Goods that are shipped by sea require a bill of lading document, which lays out the terms of a contract between a shipper and a transportation company.
Earlier this week, Cargill completed its first trade using an electronic bill of lading called CargoDocs, which was developed by Malta-headquartered company Electronic Shipping Solutions (ESS), officials said.
“After nearly 150 years of paper bills of lading, this first electronic BL represents a historical milestone for us,” said Ernst Herger with Cargill in a statement.
Analysts have estimated that the importation of a single cargo by sea requires an average of 36 original paper documents and 240 copies from 27 separate parties.
Amendments to bills of lading at ports and customs locations, which are common, make the process even more cumbersome.
The transfer of bills of lading took 19 minutes for Cargill’s grain shipment from the US Port of Houston to Veracruz, Mexico on the dry bulk vessel UBC Bremen, the company said.
“This shipment commences a wider rollout into various agricultural trades, initially around the Atlantic Basin, with exports from North and South America to the Caribs and Europe,” Cargill said.
ESS Chief Executive Alexander Goulandris said his company was in talks with other trade houses and companies in the dry bulk sector over the use of CargoDocs.
“We are seeing specific interest across dry bulk, and we have been approached on a number of other commodities outside of agri,” he told Reuters.

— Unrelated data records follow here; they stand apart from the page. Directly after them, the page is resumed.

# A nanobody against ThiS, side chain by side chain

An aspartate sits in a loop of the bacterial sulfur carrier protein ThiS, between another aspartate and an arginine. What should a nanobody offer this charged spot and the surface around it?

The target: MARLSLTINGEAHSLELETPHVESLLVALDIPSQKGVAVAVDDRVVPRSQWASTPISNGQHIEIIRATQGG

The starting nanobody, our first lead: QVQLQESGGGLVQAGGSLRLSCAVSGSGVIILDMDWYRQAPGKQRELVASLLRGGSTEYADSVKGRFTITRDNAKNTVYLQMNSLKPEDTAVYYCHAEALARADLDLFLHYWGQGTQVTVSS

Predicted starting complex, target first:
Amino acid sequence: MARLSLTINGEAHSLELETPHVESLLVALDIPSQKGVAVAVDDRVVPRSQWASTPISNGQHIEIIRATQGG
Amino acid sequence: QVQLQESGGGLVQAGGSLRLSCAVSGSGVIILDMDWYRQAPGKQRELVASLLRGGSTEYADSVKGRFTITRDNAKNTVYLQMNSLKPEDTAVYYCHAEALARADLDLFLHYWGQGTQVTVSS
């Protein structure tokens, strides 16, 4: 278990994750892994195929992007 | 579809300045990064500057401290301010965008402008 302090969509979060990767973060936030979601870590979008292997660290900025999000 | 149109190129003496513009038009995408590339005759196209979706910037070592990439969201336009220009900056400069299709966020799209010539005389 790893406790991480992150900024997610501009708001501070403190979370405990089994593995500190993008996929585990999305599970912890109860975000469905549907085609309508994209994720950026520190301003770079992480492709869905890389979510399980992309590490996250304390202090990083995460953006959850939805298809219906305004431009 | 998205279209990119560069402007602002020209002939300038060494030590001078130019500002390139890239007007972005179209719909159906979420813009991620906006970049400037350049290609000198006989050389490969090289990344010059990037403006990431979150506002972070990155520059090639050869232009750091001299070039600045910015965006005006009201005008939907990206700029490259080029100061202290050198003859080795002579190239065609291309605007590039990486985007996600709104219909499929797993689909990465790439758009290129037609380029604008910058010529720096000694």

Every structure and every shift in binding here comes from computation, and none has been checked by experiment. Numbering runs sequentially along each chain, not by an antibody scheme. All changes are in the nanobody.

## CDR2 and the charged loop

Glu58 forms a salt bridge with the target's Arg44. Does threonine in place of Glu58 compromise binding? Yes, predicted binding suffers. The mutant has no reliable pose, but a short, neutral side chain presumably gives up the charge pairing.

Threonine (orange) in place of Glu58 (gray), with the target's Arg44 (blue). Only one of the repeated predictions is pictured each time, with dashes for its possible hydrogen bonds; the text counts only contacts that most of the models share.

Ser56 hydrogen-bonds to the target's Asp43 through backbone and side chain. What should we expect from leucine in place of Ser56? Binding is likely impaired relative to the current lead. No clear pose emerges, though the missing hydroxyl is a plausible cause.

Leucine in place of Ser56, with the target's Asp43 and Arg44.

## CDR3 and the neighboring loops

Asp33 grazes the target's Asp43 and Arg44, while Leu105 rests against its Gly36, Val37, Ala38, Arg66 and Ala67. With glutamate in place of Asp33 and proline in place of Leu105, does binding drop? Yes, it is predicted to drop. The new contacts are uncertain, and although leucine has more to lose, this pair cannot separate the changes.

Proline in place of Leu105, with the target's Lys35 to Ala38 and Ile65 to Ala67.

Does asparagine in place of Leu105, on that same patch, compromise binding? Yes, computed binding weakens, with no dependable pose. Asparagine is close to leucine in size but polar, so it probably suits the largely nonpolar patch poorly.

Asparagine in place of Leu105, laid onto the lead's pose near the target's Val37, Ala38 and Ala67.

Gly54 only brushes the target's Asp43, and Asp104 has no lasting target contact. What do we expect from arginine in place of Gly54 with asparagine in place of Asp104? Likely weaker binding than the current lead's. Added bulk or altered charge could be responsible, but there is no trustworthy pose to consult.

“In today’s world, everything moves faster, and the fact that paper does not keep up is creating a bigger and bigger problem. It becomes more apparent in a younger generation brought up on iPads and Blackberrys.”
A bill of lading specifies the name of the captain of the ship, the port and destination of the ship, the goods, the consignee and freight rate.
CargoDocs was first offered in 2010 to the oil tanker market and is already used by majors including BP, Royal Dutch Shell and ConocoPhillips, Goulandris said, adding that it was based on a secure Internet-based system.
“You will see it expand into dry bulk this year,” he added.
Cargill said it had also started to work on rolling out the use of CargoDocs across various tanker routes and petroleum barge trades in Europe.